И Гитлер, и Борман, и Геринг, и остальные — все они знали, что на улицах Берлина появились виселицы: на них болтаются немцы, не желающие больше защищать эту шайку; все они знали, что эсесовцы тратят почти столько же зарядов на расстрел отступающих солдат, сколько на стрельбу по наступающим русским. Сидя в своих бункерах, разбойники знали все…
Теперь, раздумывая среди чёрной, как чернила, монгольской степи, Бельц отлично понимал, что Геринг и не помышлял об «измене». Он никогда не решился бы на неё, боясь пули Гиммлера, только и искавшего повод отделаться от самого сильного соперника. Геринг, вероятно, вздохнул бы с облегчением, если бы знал, что случилось на севере после его бегства на юг. Уже 30 апреля Дениц получил радиограмму из имперской канцелярии:
«Раскрыт новый заговор. Согласно сообщению неприятельского радио, рейхсфюрер СС Гиммлер сделал через посредство Швеции предложение союзникам о капитуляции. Фюрер не был об этом информирован и с этим не согласен. Фюрер ждёт, что вы будете действовать против всех изменников молниеносно и решительно. Борман».

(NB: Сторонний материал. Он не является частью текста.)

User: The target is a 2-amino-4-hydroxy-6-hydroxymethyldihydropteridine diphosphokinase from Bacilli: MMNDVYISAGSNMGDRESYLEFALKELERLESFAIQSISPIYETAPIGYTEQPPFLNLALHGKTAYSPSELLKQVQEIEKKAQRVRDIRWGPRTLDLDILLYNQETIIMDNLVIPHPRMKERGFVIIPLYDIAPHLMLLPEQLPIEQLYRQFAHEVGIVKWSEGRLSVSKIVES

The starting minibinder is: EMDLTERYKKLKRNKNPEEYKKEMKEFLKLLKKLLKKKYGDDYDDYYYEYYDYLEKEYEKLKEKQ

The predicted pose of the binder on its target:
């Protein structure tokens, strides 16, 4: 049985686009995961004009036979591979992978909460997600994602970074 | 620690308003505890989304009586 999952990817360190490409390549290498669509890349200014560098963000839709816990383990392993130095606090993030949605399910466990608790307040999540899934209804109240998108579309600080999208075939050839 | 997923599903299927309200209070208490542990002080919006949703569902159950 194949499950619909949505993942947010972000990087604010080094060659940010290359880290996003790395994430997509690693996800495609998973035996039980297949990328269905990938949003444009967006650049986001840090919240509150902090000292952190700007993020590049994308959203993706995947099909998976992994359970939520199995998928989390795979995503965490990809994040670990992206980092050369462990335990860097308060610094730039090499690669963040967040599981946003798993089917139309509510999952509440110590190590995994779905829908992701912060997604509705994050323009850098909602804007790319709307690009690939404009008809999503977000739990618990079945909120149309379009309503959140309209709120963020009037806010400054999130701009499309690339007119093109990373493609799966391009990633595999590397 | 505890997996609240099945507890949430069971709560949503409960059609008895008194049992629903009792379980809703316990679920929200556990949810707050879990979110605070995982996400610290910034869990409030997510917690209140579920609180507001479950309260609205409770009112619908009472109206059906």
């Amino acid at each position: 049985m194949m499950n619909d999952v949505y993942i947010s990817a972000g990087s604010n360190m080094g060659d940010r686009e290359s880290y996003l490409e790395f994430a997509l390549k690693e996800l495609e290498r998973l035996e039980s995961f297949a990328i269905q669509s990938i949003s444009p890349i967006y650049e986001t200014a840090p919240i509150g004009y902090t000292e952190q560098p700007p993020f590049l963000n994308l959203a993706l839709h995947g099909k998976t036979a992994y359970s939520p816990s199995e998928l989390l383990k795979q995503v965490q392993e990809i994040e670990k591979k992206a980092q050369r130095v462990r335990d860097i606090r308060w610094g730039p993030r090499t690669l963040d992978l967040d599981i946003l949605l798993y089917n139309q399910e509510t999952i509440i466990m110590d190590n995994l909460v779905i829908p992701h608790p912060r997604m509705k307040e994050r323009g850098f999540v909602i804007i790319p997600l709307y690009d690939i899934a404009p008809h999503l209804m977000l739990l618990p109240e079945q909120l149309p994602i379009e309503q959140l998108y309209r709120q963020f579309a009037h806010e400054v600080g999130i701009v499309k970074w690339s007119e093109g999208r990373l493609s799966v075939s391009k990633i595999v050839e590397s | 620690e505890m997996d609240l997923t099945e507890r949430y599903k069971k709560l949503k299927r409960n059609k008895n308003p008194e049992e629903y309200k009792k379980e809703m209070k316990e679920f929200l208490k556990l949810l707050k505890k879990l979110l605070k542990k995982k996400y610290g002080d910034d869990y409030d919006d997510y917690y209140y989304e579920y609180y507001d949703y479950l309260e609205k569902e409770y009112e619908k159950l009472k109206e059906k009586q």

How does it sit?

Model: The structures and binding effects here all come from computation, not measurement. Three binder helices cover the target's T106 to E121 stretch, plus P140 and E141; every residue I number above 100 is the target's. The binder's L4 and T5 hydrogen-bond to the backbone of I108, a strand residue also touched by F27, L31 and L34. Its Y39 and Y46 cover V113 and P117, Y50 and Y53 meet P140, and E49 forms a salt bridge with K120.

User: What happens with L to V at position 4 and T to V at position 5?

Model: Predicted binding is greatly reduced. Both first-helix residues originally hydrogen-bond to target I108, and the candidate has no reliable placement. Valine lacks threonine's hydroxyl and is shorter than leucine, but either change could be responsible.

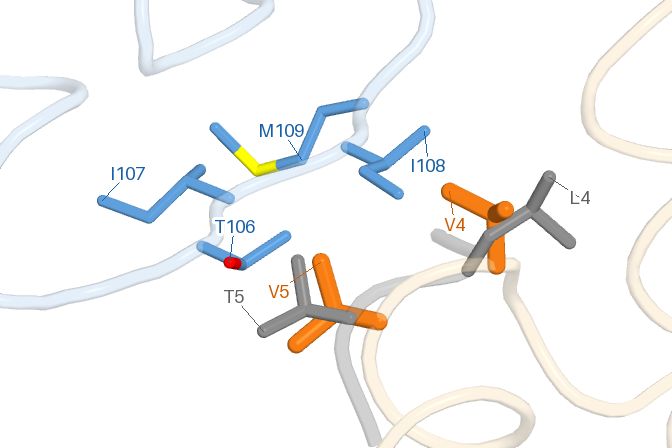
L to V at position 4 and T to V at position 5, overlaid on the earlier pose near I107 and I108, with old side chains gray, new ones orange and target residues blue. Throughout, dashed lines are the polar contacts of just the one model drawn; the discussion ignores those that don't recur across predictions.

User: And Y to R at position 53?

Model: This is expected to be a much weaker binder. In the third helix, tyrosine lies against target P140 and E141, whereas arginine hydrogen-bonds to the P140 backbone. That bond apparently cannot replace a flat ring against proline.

Геринг плясал бы от удовольствия, если бы мог видеть Деница в минуту получения этого радиоприказа: «действовать молниеносно и решительно» против Гиммлера, в подчинении которого находились полиция, СС, гестапо, вся армия запаса, все силы внутренней охраны! Чем мог действовать Дениц: артиллерией стоявших на приколе старых броненосцев? Торпедными аппаратами подводных лодок? Чего стоила вся власть Деница? Борман, под влиянием уговоров Шпеера, 30 апреля послал все-таки депешу о назначении адмирала преемником фюрера, который уже не мог об этом и знать, так как был мёртв.